1) Create a class, called Result, that is a wrapper for your result. It must implement the Parcelable interface:
public class Result implements Parcelable {
private int result;
public Result(int i) {
super();
result = i;
}
public void setResult(int result) {
this.result = result;
}
public int getResult() {
return result;
}
#Override
public int describeContents() {
return 0;
}
#Override
public void writeToParcel(Parcel dest, int flags) {
dest.writeInt(result);
}
public static final Parcelable.Creator<Result> CREATOR = new Parcelable.Creator<Result>() {
public Result createFromParcel(Parcel in) {
return new Result(in);
}
public Result[] newArray(int size) {
return new Result[size];
}
};
public Result(Parcel in) {
result = in.readInt();
}
}
2) Now, you can use a Result object as a private variable of the first activity:
public class FirstActivity extends Activity {
private Result result;
....
}
3) In your firstActivity, you can start an AsyncTask with a line like this:
new MyAsyncTask(result).execute();
4) Your AsyncTask can be made in this way:
class MyAsyncTask extends AsyncTask<Void, Void, Void> { // you can modify types as you want
Result result;
public MyAsyncTask(Result result) {
this.result = result;
}
....
public mySetResult() {
result.setResult(...); //set your value
}
....
}
5) When you start the second Activity, you can pass your result object to the second activity:
Intent i = new Intent(getApplicationContext(), SecondActivity.class);
i.putExtra("parc", result);
startActivity(i);
6) Finally, from the second activity, you can obtain the result using this code:
Result res = (Result) getIntent().getParcelableExtra("parc");
For more details about parcelable object, can see Android Developer
A Service is a component that allows some code to have a separate lifetime outside of activities without interacting with the user. As others have mentioned, that's certainly one option to consider. If you go with that, IntentService is the easiest way to make the work asynchronous.

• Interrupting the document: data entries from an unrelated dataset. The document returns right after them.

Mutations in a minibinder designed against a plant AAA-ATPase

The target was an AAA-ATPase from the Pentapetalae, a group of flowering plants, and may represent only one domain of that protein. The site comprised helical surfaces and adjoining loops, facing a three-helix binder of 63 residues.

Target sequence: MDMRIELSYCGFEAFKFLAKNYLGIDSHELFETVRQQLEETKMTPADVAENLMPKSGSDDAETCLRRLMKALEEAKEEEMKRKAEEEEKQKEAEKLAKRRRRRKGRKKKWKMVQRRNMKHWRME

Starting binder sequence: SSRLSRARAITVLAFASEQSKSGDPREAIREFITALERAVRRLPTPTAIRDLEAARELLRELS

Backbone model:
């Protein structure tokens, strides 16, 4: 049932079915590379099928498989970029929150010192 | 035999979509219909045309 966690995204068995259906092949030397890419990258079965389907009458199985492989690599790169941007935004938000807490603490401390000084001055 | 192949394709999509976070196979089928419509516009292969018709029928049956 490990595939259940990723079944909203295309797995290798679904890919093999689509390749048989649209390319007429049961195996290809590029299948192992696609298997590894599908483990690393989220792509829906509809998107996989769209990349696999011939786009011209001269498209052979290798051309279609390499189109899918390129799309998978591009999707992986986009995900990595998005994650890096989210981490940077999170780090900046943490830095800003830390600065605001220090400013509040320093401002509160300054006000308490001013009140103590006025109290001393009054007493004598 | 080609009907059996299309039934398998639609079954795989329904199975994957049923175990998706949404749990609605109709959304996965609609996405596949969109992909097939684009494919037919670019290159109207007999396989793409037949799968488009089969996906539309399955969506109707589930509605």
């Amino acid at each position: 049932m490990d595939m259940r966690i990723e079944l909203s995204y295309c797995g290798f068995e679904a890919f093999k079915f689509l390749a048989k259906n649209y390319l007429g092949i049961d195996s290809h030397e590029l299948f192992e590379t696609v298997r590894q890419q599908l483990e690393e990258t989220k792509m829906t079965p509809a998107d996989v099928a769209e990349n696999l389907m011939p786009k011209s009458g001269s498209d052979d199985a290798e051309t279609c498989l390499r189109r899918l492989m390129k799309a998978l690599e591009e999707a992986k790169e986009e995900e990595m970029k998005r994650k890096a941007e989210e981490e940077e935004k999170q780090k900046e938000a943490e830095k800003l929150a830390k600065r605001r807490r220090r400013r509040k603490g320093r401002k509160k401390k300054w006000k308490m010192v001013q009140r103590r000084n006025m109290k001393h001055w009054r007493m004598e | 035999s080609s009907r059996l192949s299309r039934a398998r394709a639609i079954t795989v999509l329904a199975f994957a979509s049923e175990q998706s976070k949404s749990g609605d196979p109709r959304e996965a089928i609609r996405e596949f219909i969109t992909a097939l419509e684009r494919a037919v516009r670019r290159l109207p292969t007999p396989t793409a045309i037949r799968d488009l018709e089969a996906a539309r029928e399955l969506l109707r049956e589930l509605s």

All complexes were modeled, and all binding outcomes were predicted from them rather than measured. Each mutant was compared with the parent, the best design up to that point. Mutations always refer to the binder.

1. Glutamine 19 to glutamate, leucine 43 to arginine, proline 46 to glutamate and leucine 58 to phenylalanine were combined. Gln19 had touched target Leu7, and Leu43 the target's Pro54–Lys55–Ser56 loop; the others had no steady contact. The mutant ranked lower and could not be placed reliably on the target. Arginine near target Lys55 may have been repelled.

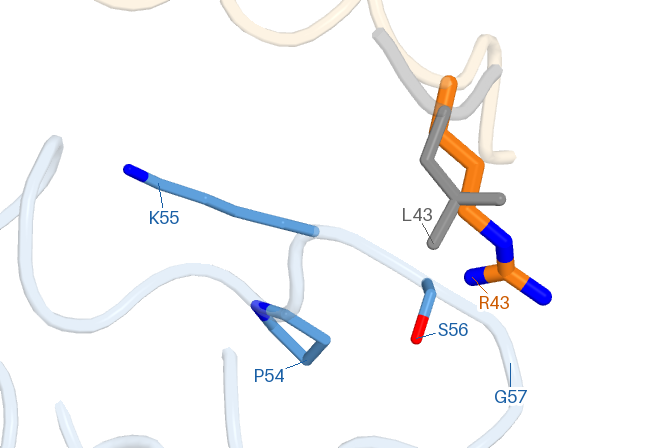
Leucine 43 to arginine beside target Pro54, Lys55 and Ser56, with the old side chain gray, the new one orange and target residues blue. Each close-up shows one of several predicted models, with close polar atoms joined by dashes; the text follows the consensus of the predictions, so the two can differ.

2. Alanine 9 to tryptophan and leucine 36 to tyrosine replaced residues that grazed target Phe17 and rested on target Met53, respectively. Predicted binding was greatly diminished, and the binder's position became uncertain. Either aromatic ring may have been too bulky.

However, you could continue to use AsyncTask and just add some code to signal that it's "complete". This is the case when the background work no longer matters if your application is killed, and you're OK with your app being killed before this work completes if the user leaves the application. Another way to see this is if the result of the AsyncTask only matters to either/both of these two activities and not outside. This is an important difference in requirements from needing a Service which again, provides a lifetime outside of activities.

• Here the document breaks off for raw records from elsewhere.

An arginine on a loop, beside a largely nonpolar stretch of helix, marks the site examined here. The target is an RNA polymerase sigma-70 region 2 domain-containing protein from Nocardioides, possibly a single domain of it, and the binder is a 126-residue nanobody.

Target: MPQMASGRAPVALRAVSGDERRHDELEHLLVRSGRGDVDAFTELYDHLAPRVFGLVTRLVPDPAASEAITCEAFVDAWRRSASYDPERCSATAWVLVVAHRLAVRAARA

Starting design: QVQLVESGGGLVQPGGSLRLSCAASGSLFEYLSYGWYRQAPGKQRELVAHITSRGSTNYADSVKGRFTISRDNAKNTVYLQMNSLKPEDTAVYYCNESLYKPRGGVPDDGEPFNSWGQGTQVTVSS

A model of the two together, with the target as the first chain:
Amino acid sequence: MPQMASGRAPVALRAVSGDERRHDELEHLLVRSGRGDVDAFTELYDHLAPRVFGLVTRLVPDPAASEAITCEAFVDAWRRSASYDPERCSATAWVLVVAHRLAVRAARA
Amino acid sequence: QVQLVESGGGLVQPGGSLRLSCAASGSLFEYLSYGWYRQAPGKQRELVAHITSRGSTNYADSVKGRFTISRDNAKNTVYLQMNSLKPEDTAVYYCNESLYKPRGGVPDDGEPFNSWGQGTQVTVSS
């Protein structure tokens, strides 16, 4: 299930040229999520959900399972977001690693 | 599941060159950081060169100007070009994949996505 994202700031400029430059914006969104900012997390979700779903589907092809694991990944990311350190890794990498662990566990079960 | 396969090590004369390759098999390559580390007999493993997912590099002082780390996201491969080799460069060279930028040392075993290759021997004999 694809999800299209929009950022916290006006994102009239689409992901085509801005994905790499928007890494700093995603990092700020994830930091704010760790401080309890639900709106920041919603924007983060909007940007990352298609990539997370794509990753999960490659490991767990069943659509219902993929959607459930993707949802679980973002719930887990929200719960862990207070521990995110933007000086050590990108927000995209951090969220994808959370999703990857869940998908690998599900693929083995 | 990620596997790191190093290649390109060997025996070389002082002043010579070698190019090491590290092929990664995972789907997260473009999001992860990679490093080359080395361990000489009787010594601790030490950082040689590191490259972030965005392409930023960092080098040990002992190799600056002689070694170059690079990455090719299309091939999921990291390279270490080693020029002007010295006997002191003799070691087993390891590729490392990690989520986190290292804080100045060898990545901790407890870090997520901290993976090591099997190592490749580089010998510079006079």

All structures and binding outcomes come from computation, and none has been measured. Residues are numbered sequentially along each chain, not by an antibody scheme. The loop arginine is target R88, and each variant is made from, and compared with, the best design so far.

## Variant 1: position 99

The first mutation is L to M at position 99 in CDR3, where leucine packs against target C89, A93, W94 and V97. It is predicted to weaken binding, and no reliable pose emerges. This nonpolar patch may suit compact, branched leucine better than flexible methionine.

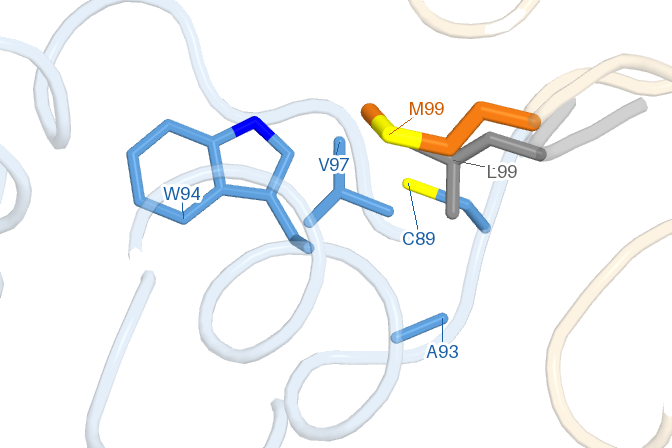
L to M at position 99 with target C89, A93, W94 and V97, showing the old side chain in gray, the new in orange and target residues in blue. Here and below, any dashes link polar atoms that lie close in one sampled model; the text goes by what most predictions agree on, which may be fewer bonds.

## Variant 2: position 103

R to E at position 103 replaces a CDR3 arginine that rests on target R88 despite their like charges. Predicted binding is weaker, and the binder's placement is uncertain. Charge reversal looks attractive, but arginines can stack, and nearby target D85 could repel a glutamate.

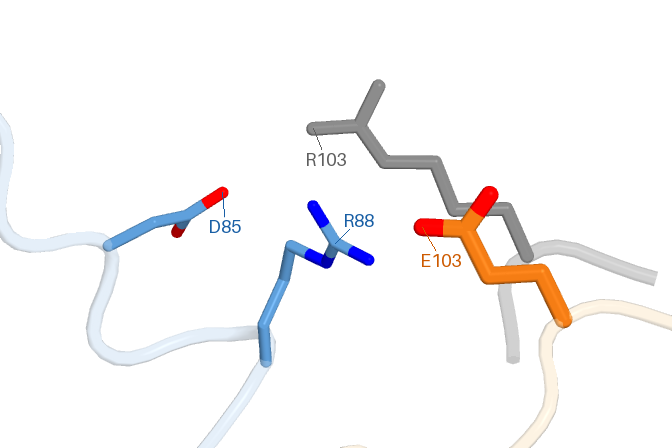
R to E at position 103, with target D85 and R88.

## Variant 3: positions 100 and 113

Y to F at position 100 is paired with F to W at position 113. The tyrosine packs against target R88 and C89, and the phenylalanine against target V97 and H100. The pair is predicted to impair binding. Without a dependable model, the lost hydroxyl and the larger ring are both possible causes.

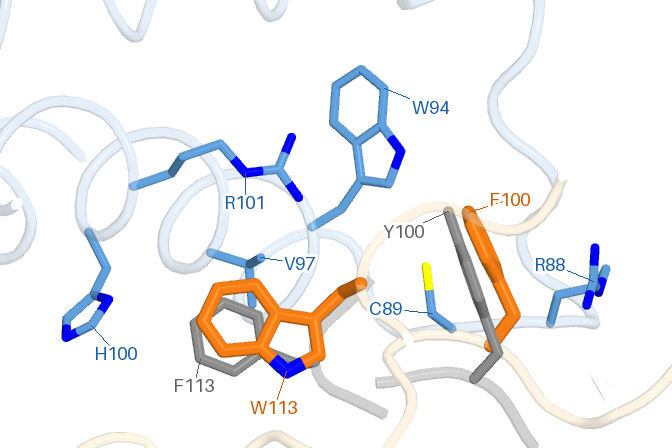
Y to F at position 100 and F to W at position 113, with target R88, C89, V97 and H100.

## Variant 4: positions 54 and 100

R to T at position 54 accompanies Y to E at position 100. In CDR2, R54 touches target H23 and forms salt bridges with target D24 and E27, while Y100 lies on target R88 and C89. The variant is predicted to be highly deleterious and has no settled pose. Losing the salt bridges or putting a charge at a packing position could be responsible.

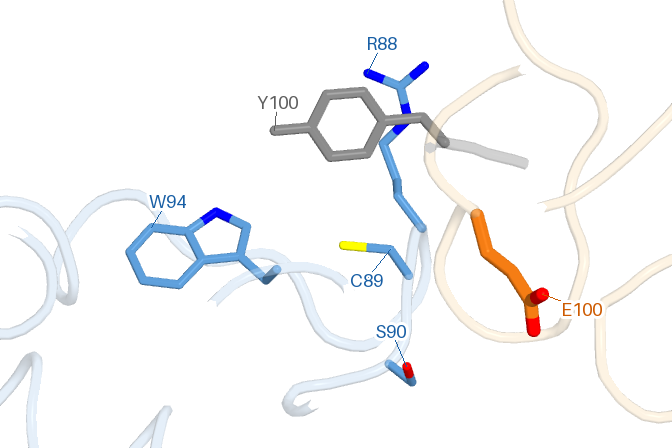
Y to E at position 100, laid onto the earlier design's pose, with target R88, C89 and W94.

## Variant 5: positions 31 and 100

To pass the data, take a look at this doc. There are a lot of ways you could tackle this, but for this kind of thing I prefer a pseudo-singleton approach. (I don't like to use SharedPreferences to pass data, because frankly I don't think that's what the class is for. I prefer this pseudo-singleton approach over a pure singleton because it's more testable. Android uses the singleton approach all over the place though.) I'd create a reference to some sort of AsyncTask registrar class in the Application object. As the Application object is accessible from both activities, the first one can register your AsyncTask with the registrar and the second one can get that AsyncTask and register to listen for completion if it hasn't already finished.